Il fatto su cui a lezione si insiste di più è inizialmente legato alla biografia di Gabriele. I ragazzi vogliono sapere come ha cominciato, come ha fatto a pubblicare i suoi primi lavori. Lui mostra immagini dal sito, paziente e tranquillo. Spiega che senza una determinazione speciale quel lavoro non ha semplicemente senso farlo. Occorre un tempo per imparare le tecniche, anche. Le mille opportunità di Londra lo hanno aiutato, ovvio. Poi serve un investimento personale: di tempo, innanzitutto. Stare sul posto significa assorbire il posto. Impossibile pensare di non farsi coinvolgere. Come si può non farsi coinvolgere? Ci sono dei limiti alla libertà del reporter. In Iraq non andrei, dice, non amo il pericolo in quanto tale. Poi racconta un episodio che colpisce molto chi lo ascolta, e, alla luce di quello che sappiamo oggi, fa accapponare la pelle: il 19 novembre del 2001 sulla jeep intercettata da un gruppo armata sulla strada da Jalabad e Kabul, oltre a Maria Grazia Cutuli del Corriere della sera, Julio Fuentes del Mundo e a due giornalisti della Reuter, nessuno dei quali scampati all'attentato, doveva esserci anche lui.
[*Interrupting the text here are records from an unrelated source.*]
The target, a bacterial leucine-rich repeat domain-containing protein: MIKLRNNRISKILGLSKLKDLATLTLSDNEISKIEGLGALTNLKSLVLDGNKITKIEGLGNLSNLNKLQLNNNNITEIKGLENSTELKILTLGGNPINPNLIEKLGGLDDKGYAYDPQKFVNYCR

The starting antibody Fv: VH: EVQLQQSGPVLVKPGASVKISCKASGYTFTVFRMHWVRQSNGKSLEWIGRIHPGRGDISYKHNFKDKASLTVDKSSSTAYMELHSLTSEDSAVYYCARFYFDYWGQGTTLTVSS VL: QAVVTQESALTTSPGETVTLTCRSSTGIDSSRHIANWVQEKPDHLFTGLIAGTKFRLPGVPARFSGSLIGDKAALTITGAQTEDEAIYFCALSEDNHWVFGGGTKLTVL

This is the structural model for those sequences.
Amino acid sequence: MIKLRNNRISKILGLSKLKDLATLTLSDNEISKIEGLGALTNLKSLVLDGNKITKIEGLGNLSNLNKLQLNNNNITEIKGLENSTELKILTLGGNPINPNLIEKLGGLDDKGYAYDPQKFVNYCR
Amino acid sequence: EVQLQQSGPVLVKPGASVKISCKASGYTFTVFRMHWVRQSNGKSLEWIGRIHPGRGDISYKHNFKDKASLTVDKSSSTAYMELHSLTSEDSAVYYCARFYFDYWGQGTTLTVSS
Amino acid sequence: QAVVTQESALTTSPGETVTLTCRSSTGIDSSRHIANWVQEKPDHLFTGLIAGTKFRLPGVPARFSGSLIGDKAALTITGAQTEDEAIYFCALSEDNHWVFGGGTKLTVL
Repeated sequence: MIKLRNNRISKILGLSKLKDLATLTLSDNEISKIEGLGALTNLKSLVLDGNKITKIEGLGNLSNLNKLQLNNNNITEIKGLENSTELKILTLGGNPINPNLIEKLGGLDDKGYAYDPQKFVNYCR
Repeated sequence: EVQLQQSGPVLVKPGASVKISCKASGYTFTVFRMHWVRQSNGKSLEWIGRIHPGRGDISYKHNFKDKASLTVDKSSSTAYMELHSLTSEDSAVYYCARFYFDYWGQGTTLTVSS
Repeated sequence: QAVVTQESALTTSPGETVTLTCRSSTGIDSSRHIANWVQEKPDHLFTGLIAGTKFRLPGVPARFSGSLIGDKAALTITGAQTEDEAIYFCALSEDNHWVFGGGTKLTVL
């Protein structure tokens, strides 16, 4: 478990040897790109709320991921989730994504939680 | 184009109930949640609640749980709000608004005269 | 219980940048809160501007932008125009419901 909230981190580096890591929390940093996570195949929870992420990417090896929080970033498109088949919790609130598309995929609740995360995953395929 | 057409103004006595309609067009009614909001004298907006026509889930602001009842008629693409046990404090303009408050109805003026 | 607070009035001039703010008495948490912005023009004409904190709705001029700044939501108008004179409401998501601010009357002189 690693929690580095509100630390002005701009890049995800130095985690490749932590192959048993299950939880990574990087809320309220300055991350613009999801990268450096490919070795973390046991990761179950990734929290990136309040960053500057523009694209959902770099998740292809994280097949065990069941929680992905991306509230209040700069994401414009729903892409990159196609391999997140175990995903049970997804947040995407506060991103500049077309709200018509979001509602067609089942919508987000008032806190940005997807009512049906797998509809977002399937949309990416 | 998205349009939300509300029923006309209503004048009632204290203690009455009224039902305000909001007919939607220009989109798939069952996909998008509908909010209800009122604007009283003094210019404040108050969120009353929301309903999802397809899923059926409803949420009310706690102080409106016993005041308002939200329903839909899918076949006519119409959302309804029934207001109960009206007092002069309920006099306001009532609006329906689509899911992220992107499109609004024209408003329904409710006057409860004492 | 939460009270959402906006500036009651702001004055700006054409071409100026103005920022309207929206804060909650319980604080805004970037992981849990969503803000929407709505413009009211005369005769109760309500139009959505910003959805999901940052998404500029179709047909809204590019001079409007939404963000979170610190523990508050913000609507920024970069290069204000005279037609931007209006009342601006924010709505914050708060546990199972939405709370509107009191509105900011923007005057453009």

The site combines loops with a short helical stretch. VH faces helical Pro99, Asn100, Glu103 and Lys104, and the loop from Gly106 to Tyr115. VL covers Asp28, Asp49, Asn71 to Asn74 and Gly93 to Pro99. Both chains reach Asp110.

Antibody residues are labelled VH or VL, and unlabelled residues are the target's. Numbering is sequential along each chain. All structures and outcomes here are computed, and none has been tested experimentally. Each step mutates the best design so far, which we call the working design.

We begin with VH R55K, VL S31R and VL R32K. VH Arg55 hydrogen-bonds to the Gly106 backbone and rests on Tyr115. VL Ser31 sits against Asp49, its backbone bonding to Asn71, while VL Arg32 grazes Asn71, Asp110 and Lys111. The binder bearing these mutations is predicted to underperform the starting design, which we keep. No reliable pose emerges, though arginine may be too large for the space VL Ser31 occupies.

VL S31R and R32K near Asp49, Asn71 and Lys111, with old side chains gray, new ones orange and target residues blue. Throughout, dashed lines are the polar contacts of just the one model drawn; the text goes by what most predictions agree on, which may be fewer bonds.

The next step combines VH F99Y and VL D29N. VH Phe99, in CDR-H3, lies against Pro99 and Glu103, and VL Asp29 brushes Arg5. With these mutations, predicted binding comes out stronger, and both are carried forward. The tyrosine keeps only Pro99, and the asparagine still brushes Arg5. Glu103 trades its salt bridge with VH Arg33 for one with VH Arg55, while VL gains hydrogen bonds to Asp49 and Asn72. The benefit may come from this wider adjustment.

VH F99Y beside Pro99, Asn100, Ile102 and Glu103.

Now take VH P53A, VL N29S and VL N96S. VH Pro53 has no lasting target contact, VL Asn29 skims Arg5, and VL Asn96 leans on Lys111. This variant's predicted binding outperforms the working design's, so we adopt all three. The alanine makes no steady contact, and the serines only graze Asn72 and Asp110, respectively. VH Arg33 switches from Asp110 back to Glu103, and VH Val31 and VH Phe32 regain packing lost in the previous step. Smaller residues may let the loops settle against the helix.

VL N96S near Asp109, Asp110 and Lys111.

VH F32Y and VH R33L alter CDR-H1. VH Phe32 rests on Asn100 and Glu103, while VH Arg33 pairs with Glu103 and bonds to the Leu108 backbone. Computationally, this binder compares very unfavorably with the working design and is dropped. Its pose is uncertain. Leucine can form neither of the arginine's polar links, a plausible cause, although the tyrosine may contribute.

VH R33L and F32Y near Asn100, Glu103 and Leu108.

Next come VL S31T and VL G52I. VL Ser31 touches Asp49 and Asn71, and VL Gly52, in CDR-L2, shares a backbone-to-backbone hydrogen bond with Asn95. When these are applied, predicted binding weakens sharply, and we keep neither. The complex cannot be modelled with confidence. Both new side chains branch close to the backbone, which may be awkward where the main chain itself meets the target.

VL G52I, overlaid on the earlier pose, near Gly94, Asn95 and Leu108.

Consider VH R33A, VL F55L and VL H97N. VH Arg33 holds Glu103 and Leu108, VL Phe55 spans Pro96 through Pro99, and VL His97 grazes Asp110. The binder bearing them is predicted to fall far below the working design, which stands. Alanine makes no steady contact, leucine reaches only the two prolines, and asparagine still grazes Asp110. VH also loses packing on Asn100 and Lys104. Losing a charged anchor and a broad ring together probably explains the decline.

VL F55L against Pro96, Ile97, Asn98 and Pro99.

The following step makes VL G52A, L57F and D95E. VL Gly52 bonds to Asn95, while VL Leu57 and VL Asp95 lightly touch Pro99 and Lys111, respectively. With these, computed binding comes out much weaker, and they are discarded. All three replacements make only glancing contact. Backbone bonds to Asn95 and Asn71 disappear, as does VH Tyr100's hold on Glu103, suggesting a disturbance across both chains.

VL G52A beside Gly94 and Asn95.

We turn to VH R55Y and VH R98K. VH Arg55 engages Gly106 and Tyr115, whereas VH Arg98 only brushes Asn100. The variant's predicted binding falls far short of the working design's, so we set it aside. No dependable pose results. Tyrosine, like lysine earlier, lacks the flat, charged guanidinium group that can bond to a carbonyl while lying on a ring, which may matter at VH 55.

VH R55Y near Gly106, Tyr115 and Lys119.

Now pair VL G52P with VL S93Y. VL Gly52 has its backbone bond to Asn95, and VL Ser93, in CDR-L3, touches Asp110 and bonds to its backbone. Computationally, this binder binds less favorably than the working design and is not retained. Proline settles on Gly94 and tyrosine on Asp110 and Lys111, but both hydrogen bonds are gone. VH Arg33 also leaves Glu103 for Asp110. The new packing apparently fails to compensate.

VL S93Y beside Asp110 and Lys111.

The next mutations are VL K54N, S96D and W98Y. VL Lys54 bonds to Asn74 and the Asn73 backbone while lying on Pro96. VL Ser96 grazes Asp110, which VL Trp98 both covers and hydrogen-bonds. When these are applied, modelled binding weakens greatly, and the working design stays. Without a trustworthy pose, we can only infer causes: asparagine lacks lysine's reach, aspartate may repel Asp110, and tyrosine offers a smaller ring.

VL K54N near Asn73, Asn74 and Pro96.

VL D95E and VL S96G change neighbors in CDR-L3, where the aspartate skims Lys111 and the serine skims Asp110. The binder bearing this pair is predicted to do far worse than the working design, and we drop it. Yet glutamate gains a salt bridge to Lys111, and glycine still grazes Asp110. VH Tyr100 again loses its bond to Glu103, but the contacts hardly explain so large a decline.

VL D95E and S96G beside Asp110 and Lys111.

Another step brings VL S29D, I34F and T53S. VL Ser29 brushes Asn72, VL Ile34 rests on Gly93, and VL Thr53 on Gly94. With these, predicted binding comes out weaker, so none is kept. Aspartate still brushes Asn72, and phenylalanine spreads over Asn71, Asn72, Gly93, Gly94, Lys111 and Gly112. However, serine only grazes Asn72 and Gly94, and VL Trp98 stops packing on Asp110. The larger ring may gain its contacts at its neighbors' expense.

Aveva declinato l'offerta all'ultimo istante. Anche il quel caso il pericolo gli sembrava estremo.
«Le mie foto non sono singoli scatti» - continua dopo che il brusio nell'aula si è spento - «fanno parte di un progetto legato a una certa realtà. Per questo ho volevo produrre il libro The heart of Kashmir, volevo mostrare agli eventuali interlocutori come lavoro, che cosa intendo per lavoro sulle immagini».
La seconda parte della conversazione è dedicata al mestiere di freelance. Dice che l'indipendenza di giudizio e la libertà di azione per lui sono fondamentali. Rispetto ai grandi media bisogna garantirsi in altri modi, contare su se stessi e sulla propria rete di contatti. I suoi sono di prim'ordine, da Amnesty all'Unfpa (United Nations Population Fund). Bisogna anche, dice, guardarsi intorno davvero per essere un freelance: magari trovi lavoro per un quotidiano giapponese, o per un settimanale canadese. Mi colpisce che continui a parlare mostrando le foto e soffermandosi sulla descrizione di ciò che la foto non mostra, ma che era presente al momento dello scatto.
Mi fa rabbia che quelli che lo imprigionano non possano - o non vogliano - vedere il mese di maggio del suo calendario.